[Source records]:
-.-.-
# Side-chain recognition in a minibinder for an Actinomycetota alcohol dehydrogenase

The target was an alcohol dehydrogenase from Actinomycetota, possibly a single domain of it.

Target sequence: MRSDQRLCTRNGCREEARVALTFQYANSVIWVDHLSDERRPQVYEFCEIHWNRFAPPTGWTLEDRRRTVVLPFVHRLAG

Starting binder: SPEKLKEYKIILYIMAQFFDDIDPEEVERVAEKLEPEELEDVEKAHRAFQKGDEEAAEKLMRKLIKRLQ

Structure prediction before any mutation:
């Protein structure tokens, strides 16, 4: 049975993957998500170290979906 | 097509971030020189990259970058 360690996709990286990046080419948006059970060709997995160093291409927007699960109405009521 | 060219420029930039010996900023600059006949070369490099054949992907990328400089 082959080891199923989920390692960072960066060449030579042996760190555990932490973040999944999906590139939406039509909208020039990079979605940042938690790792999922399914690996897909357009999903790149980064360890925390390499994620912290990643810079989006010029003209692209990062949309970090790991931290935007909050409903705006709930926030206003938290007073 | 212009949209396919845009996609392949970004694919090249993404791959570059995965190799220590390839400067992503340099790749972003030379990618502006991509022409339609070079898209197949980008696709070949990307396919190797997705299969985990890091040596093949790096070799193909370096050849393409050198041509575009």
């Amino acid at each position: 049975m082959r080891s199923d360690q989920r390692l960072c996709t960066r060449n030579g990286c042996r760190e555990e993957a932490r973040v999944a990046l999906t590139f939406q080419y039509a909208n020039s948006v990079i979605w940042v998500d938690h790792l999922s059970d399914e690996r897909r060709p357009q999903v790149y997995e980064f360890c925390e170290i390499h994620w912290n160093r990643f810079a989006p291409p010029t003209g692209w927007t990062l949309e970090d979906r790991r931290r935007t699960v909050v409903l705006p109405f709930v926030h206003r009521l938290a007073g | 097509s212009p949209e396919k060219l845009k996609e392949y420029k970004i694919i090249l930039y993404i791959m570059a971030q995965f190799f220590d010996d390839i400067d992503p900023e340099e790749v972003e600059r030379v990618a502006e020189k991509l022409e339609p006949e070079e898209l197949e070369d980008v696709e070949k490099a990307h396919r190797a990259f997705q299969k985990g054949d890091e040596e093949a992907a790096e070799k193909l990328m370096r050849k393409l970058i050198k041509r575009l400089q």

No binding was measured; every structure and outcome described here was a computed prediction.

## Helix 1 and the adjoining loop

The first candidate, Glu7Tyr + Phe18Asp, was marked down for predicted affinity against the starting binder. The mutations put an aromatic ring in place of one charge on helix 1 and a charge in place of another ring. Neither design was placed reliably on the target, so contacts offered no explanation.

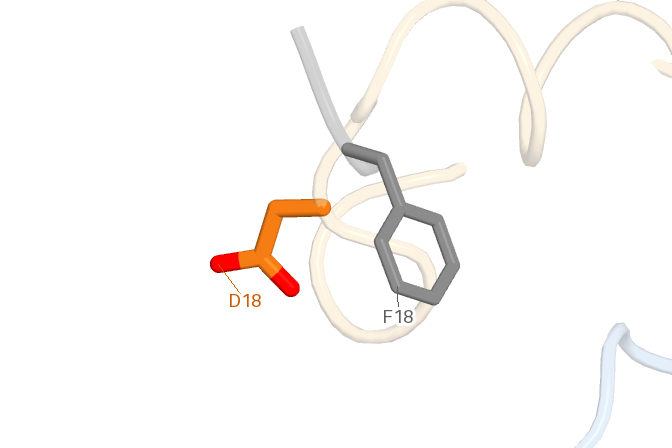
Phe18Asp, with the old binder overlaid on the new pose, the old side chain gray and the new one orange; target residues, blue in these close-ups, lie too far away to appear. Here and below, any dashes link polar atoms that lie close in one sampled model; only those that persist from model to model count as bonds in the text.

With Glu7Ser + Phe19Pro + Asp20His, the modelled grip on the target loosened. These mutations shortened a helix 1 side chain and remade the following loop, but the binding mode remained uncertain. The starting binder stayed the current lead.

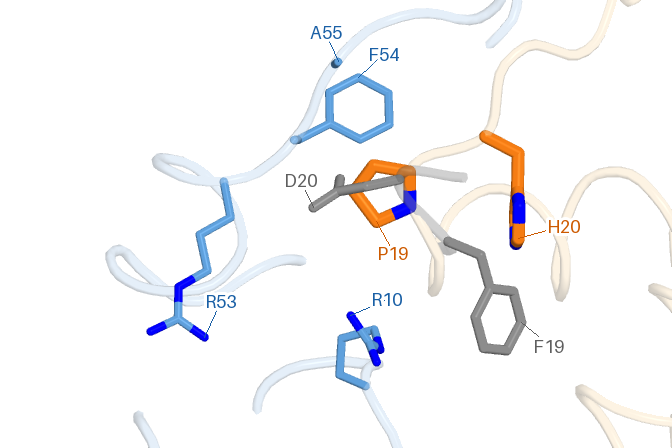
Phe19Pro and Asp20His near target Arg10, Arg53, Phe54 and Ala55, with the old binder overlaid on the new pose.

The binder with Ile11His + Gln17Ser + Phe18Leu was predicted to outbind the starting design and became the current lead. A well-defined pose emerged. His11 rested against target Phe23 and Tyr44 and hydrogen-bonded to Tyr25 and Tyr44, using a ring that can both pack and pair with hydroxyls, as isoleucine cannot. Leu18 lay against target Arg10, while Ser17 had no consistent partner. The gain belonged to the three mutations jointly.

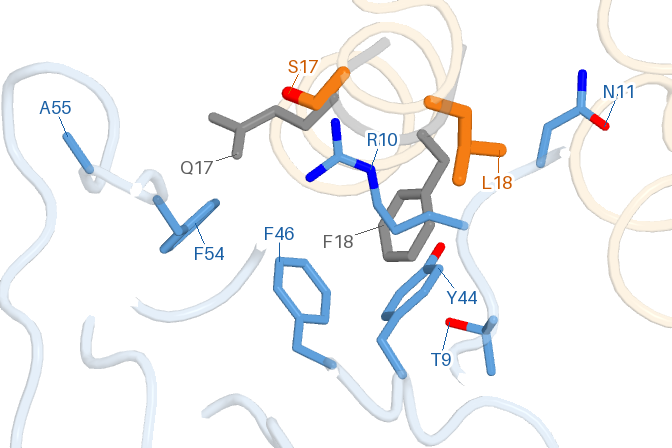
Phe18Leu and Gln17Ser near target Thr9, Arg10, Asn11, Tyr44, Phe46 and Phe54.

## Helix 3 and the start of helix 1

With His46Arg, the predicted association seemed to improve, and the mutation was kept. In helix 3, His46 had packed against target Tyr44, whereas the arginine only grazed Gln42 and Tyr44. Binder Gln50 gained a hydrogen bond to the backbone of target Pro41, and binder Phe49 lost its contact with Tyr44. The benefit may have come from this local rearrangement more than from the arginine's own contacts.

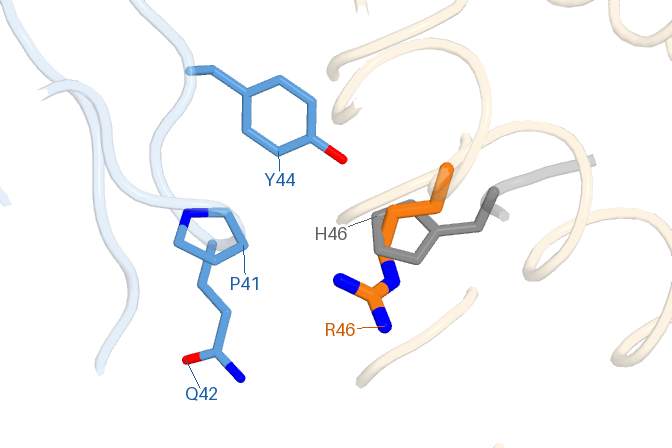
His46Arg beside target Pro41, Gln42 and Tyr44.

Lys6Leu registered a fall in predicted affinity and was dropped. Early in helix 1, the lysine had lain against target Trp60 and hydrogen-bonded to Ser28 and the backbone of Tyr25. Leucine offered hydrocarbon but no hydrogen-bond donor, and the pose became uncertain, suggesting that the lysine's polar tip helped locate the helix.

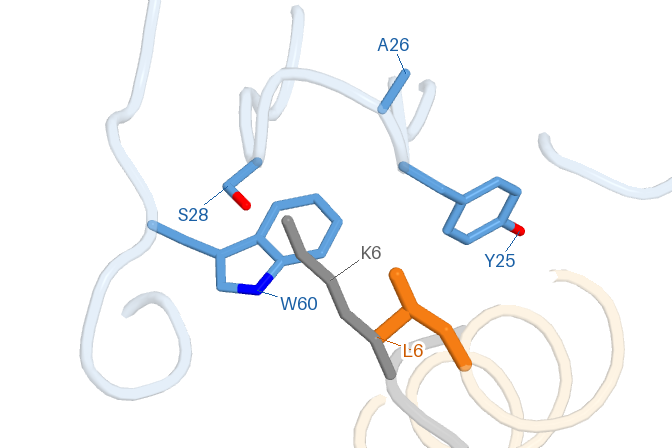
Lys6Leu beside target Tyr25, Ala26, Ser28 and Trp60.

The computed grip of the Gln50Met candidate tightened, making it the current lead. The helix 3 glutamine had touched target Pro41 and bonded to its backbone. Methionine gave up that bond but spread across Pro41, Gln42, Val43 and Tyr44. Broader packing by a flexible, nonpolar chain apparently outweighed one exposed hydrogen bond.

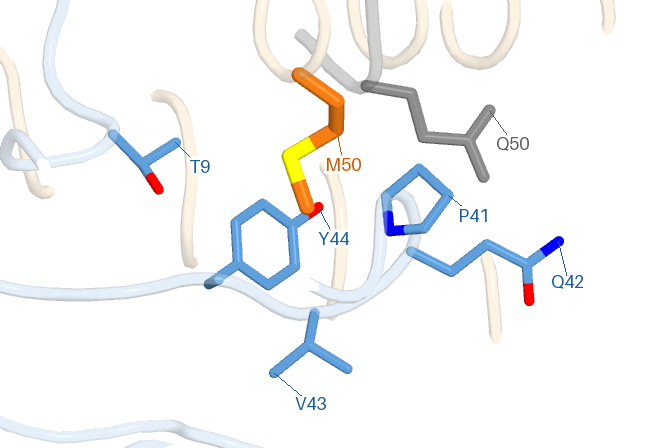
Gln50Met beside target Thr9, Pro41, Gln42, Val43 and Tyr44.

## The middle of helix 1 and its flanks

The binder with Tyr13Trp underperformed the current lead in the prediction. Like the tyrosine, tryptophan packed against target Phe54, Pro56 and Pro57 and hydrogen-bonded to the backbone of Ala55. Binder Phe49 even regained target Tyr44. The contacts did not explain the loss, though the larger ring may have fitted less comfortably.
-.-.-
Give each record above back word for word, but carry over none of the pictures.

[Result of the exercise]:
# Side-chain recognition in a minibinder for an Actinomycetota alcohol dehydrogenase

The target was an alcohol dehydrogenase from Actinomycetota, possibly a single domain of it.

Target sequence: MRSDQRLCTRNGCREEARVALTFQYANSVIWVDHLSDERRPQVYEFCEIHWNRFAPPTGWTLEDRRRTVVLPFVHRLAG

Starting binder: SPEKLKEYKIILYIMAQFFDDIDPEEVERVAEKLEPEELEDVEKAHRAFQKGDEEAAEKLMRKLIKRLQ

Structure prediction before any mutation:
């Protein structure tokens, strides 16, 4: 049975993957998500170290979906 | 097509971030020189990259970058 360690996709990286990046080419948006059970060709997995160093291409927007699960109405009521 | 060219420029930039010996900023600059006949070369490099054949992907990328400089 082959080891199923989920390692960072960066060449030579042996760190555990932490973040999944999906590139939406039509909208020039990079979605940042938690790792999922399914690996897909357009999903790149980064360890925390390499994620912290990643810079989006010029003209692209990062949309970090790991931290935007909050409903705006709930926030206003938290007073 | 212009949209396919845009996609392949970004694919090249993404791959570059995965190799220590390839400067992503340099790749972003030379990618502006991509022409339609070079898209197949980008696709070949990307396919190797997705299969985990890091040596093949790096070799193909370096050849393409050198041509575009």
């Amino acid at each position: 049975m082959r080891s199923d360690q989920r390692l960072c996709t960066r060449n030579g990286c042996r760190e555990e993957a932490r973040v999944a990046l999906t590139f939406q080419y039509a909208n020039s948006v990079i979605w940042v998500d938690h790792l999922s059970d399914e690996r897909r060709p357009q999903v790149y997995e980064f360890c925390e170290i390499h994620w912290n160093r990643f810079a989006p291409p010029t003209g692209w927007t990062l949309e970090d979906r790991r931290r935007t699960v909050v409903l705006p109405f709930v926030h206003r009521l938290a007073g | 097509s212009p949209e396919k060219l845009k996609e392949y420029k970004i694919i090249l930039y993404i791959m570059a971030q995965f190799f220590d010996d390839i400067d992503p900023e340099e790749v972003e600059r030379v990618a502006e020189k991509l022409e339609p006949e070079e898209l197949e070369d980008v696709e070949k490099a990307h396919r190797a990259f997705q299969k985990g054949d890091e040596e093949a992907a790096e070799k193909l990328m370096r050849k393409l970058i050198k041509r575009l400089q």

No binding was measured; every structure and outcome described here was a computed prediction.

## Helix 1 and the adjoining loop

The first candidate, Glu7Tyr + Phe18Asp, was marked down for predicted affinity against the starting binder. The mutations put an aromatic ring in place of one charge on helix 1 and a charge in place of another ring. Neither design was placed reliably on the target, so contacts offered no explanation.

Phe18Asp, with the old binder overlaid on the new pose, the old side chain gray and the new one orange; target residues, blue in these close-ups, lie too far away to appear. Here and below, any dashes link polar atoms that lie close in one sampled model; only those that persist from model to model count as bonds in the text.

With Glu7Ser + Phe19Pro + Asp20His, the modelled grip on the target loosened. These mutations shortened a helix 1 side chain and remade the following loop, but the binding mode remained uncertain. The starting binder stayed the current lead.

Phe19Pro and Asp20His near target Arg10, Arg53, Phe54 and Ala55, with the old binder overlaid on the new pose.

The binder with Ile11His + Gln17Ser + Phe18Leu was predicted to outbind the starting design and became the current lead. A well-defined pose emerged. His11 rested against target Phe23 and Tyr44 and hydrogen-bonded to Tyr25 and Tyr44, using a ring that can both pack and pair with hydroxyls, as isoleucine cannot. Leu18 lay against target Arg10, while Ser17 had no consistent partner. The gain belonged to the three mutations jointly.

Phe18Leu and Gln17Ser near target Thr9, Arg10, Asn11, Tyr44, Phe46 and Phe54.

## Helix 3 and the start of helix 1

With His46Arg, the predicted association seemed to improve, and the mutation was kept. In helix 3, His46 had packed against target Tyr44, whereas the arginine only grazed Gln42 and Tyr44. Binder Gln50 gained a hydrogen bond to the backbone of target Pro41, and binder Phe49 lost its contact with Tyr44. The benefit may have come from this local rearrangement more than from the arginine's own contacts.

His46Arg beside target Pro41, Gln42 and Tyr44.

Lys6Leu registered a fall in predicted affinity and was dropped. Early in helix 1, the lysine had lain against target Trp60 and hydrogen-bonded to Ser28 and the backbone of Tyr25. Leucine offered hydrocarbon but no hydrogen-bond donor, and the pose became uncertain, suggesting that the lysine's polar tip helped locate the helix.

Lys6Leu beside target Tyr25, Ala26, Ser28 and Trp60.

The computed grip of the Gln50Met candidate tightened, making it the current lead. The helix 3 glutamine had touched target Pro41 and bonded to its backbone. Methionine gave up that bond but spread across Pro41, Gln42, Val43 and Tyr44. Broader packing by a flexible, nonpolar chain apparently outweighed one exposed hydrogen bond.

Gln50Met beside target Thr9, Pro41, Gln42, Val43 and Tyr44.

## The middle of helix 1 and its flanks

The binder with Tyr13Trp underperformed the current lead in the prediction. Like the tyrosine, tryptophan packed against target Phe54, Pro56 and Pro57 and hydrogen-bonded to the backbone of Ala55. Binder Phe49 even regained target Tyr44. The contacts did not explain the loss, though the larger ring may have fitted less comfortably.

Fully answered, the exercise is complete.